Fink and de Rosny’s experiment begins when the needle, whose tip measures 100 µm (about 1/14 of the wavelength), jiggles for 5 µs to launch a pulse with a central frequency of 500 kHz. The Lamb wave spreads outward, bounces off the slide’s edges, and repeatedly washes back and forth over the now-passive needle. After 2 ms, the signal decays away.

To record the data needed for reversing the wave, Fink and de Rosny point the laser directly over the spot where the wave originates. The recording captures the localized source term, along with the propagating wave, which first returns to the source after about 250 µs. Flipping the recording creates a set of instructions that the needle follows, like a musical score, to produce a reversed wave. The laser, this time acting as a scanning interferometer, monitors the reversed wave’s progress.

To investigate the effect of excluding or including the localized source, Fink and de Rosny run their experiment in two different modes. In the first mode, they omit the first 250 µs of the recording. Doing so ensures that only the propagating part of the wave is reversed. As shown in the accompanying figure, leaving out the localized source term produces a diffraction-limited wave that converges on the origin, then diverges.

In the second mode, Fink and de Rosny use the whole recording. As before, the reversed wave converges on the origin, but this time it pushes through the diffraction limit to focus on a spot that measures just 1/14 of a wavelength across—the same size as the tip of the exciting needle. What’s more, once the wave reaches the origin, it stops.

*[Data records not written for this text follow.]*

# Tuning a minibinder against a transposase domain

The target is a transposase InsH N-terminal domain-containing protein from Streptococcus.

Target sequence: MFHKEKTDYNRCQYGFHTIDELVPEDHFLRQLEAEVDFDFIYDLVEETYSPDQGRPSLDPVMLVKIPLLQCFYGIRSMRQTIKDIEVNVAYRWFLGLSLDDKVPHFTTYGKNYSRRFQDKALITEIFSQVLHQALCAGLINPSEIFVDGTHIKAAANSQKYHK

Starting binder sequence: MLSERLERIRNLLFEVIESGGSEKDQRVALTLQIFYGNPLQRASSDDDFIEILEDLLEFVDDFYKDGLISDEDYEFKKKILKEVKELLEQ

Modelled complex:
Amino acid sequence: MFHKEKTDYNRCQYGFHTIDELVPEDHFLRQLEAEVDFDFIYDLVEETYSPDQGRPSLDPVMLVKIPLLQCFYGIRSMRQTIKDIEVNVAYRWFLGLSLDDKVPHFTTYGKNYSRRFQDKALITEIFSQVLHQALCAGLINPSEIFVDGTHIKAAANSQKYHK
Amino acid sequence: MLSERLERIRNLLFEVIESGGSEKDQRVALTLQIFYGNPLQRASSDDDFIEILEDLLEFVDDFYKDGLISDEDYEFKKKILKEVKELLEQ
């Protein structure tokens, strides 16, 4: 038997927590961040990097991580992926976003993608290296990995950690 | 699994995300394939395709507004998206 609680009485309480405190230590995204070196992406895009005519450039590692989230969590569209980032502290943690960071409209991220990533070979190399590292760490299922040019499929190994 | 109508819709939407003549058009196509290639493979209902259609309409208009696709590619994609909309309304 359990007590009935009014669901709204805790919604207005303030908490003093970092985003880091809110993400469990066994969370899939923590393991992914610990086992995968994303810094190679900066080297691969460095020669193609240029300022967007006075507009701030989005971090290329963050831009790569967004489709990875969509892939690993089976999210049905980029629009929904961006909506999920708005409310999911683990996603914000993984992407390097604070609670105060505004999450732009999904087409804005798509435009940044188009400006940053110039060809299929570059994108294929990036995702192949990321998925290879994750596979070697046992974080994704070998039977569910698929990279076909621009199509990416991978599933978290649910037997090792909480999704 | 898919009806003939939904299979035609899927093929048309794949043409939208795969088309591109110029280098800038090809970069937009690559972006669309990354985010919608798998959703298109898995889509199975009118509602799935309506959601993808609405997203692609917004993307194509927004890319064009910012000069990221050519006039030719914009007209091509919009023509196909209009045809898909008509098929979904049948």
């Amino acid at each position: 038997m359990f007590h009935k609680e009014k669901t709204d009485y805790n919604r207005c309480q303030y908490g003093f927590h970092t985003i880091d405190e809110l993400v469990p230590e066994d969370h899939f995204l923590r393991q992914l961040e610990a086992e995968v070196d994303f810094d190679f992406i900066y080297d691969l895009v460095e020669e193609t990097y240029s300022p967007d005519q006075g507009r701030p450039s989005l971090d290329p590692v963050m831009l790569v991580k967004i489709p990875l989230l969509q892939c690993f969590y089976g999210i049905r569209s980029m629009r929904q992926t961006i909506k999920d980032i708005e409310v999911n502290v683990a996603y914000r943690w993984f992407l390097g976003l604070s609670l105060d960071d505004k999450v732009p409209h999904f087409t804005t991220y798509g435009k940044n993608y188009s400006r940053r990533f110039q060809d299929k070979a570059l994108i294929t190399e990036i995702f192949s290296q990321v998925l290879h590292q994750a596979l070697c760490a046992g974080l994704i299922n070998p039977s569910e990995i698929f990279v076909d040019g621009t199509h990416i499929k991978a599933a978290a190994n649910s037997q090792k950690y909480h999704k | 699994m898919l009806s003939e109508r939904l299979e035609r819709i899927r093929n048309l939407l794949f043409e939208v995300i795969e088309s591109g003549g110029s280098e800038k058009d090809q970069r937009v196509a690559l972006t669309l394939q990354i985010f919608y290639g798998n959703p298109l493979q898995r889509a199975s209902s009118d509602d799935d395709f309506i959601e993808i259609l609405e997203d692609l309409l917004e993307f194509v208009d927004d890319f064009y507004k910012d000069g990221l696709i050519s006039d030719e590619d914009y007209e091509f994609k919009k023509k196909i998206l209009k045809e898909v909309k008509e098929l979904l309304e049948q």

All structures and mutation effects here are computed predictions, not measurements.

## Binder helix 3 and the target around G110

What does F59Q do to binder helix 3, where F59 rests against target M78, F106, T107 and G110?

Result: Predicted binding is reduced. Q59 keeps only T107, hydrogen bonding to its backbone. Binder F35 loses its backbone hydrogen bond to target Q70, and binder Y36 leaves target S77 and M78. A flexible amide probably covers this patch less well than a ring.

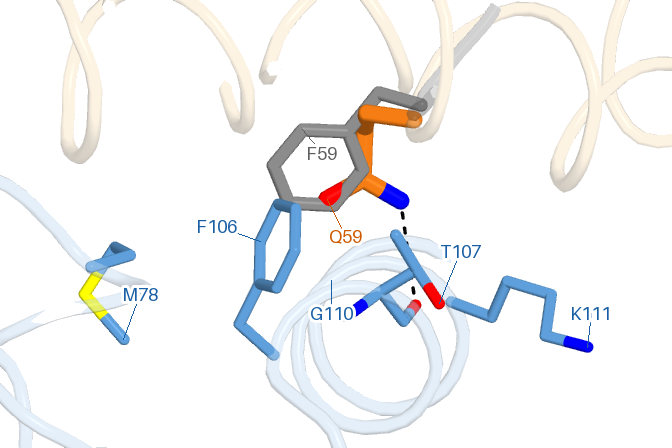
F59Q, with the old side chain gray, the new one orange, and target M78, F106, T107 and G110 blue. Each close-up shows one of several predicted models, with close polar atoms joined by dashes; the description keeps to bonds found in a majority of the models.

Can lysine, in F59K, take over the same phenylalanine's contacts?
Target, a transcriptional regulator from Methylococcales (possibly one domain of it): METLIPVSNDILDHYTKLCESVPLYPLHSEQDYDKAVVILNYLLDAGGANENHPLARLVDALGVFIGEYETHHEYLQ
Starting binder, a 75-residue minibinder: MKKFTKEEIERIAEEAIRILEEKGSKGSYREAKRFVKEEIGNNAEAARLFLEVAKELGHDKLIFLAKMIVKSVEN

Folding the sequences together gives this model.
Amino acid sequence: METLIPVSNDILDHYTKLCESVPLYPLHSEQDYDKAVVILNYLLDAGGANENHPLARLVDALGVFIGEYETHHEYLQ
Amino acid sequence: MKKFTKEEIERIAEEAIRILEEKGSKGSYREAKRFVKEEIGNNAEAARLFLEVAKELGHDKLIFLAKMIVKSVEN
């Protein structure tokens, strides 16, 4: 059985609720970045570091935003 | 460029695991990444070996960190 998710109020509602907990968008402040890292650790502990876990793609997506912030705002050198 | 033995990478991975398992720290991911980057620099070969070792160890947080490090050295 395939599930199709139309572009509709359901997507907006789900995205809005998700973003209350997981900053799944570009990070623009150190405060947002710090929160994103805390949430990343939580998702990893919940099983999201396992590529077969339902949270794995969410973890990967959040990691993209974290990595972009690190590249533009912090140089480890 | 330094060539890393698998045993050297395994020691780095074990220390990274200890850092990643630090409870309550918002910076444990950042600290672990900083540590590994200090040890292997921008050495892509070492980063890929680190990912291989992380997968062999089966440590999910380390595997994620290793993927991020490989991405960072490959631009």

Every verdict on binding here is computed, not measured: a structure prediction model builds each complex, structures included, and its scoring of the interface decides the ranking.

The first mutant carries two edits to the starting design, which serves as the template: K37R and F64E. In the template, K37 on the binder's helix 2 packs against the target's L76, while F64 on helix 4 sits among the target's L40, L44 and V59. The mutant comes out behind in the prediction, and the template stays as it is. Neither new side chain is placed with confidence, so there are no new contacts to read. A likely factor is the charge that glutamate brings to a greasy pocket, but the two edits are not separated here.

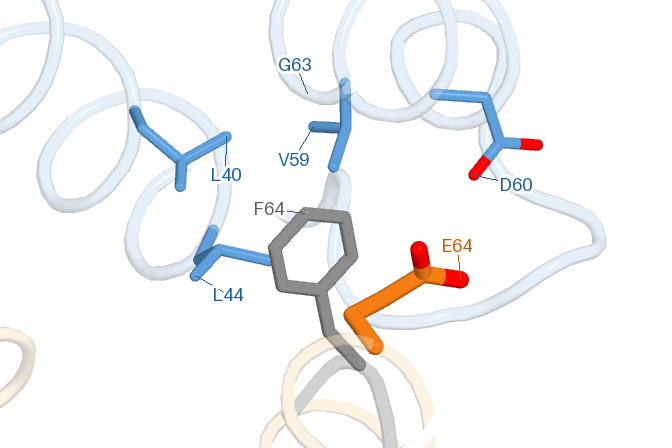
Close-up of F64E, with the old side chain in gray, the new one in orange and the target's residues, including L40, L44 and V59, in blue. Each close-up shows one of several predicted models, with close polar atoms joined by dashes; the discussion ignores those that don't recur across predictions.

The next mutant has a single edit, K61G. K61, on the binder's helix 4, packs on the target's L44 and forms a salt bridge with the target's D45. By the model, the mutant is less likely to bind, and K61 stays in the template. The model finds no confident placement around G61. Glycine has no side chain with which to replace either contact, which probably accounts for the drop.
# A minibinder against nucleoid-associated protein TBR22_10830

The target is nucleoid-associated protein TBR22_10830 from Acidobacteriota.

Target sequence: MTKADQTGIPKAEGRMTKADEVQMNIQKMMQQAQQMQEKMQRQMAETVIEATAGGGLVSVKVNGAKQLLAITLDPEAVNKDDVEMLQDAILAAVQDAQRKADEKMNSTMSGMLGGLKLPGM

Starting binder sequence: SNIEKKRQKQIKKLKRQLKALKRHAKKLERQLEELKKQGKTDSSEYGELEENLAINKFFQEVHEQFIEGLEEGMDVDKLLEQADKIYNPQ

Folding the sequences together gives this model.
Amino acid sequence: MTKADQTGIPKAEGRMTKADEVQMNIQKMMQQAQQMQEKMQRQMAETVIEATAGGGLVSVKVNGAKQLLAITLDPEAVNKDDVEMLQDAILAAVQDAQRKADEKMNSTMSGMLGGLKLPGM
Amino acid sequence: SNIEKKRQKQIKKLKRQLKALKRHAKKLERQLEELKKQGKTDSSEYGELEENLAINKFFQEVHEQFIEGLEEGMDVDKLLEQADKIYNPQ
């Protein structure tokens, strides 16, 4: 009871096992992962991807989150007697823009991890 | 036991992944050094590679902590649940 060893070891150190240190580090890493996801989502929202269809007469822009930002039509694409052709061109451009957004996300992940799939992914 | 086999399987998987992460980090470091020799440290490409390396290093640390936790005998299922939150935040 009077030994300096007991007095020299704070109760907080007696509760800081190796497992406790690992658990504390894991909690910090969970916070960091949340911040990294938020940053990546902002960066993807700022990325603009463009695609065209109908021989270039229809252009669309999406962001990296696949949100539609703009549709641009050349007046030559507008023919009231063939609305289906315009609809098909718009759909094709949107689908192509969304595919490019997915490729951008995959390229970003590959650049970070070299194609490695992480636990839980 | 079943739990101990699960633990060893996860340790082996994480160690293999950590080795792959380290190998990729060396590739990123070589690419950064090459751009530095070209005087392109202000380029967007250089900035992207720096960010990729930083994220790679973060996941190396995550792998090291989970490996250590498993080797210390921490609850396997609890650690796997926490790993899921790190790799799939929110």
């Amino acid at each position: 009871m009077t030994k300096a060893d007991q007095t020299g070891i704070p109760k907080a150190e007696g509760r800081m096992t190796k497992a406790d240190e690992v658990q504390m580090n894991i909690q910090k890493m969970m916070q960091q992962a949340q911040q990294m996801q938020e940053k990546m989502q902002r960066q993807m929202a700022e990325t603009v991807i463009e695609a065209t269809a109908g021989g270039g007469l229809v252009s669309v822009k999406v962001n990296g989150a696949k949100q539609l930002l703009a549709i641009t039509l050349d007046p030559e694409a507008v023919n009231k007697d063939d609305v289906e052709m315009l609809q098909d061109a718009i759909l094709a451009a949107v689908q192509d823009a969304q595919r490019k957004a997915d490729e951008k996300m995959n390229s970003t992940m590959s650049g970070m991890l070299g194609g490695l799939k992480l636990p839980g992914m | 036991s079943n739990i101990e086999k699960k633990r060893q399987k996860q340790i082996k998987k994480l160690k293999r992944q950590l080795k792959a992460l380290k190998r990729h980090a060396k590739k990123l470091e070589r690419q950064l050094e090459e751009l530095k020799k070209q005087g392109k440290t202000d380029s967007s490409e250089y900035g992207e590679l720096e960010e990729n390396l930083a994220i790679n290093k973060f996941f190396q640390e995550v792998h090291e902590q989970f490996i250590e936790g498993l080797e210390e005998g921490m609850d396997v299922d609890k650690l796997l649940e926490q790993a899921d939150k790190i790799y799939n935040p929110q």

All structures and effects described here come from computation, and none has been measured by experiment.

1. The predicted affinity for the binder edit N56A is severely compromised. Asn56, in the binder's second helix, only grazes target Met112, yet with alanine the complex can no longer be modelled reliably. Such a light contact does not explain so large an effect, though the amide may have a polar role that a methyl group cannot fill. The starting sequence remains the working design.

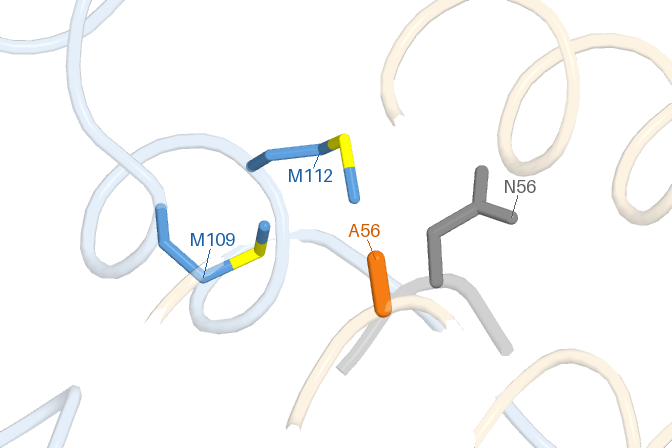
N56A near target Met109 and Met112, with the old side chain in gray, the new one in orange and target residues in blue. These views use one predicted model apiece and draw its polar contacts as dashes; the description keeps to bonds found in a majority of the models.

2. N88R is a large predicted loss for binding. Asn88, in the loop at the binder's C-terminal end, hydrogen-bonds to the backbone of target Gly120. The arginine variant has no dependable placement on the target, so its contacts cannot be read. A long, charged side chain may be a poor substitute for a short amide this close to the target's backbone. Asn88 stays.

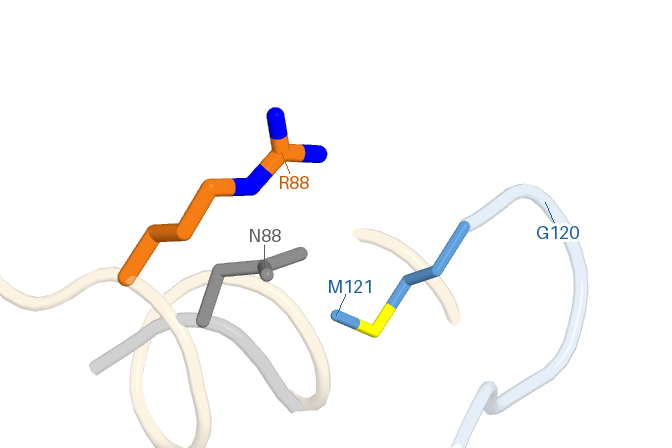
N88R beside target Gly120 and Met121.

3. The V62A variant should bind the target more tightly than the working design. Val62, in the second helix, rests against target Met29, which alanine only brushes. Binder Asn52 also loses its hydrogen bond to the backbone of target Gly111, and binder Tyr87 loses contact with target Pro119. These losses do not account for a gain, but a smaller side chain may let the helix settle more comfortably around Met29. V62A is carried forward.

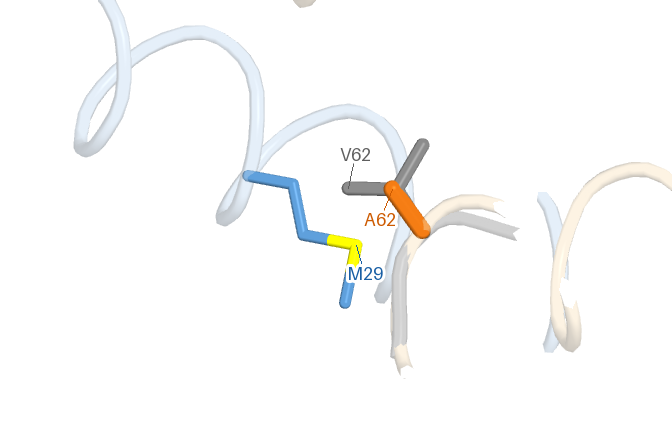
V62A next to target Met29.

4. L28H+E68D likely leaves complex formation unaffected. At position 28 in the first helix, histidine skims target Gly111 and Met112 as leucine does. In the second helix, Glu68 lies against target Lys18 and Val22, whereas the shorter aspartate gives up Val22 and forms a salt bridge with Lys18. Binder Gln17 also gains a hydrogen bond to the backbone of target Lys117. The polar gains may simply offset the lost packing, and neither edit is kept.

Fink calls the phenomenon an acoustic sink.

Many potential applications of time-reversed acoustics exploit the wave’s converging properties. Focusing the energy more tightly than the diffraction limit has obvious benefits, but what’s the point if doing so requires the injection of an additional signal in situ?

One possible use might be in acoustic surgery. Imagine implanting a tiny ultrasonic sound source next to a cancerous tumor. A set of transducers surrounding the patient then picks up the source’s faint signal, which, when reversed and amplified, converges tightly on the tumor, destroying it.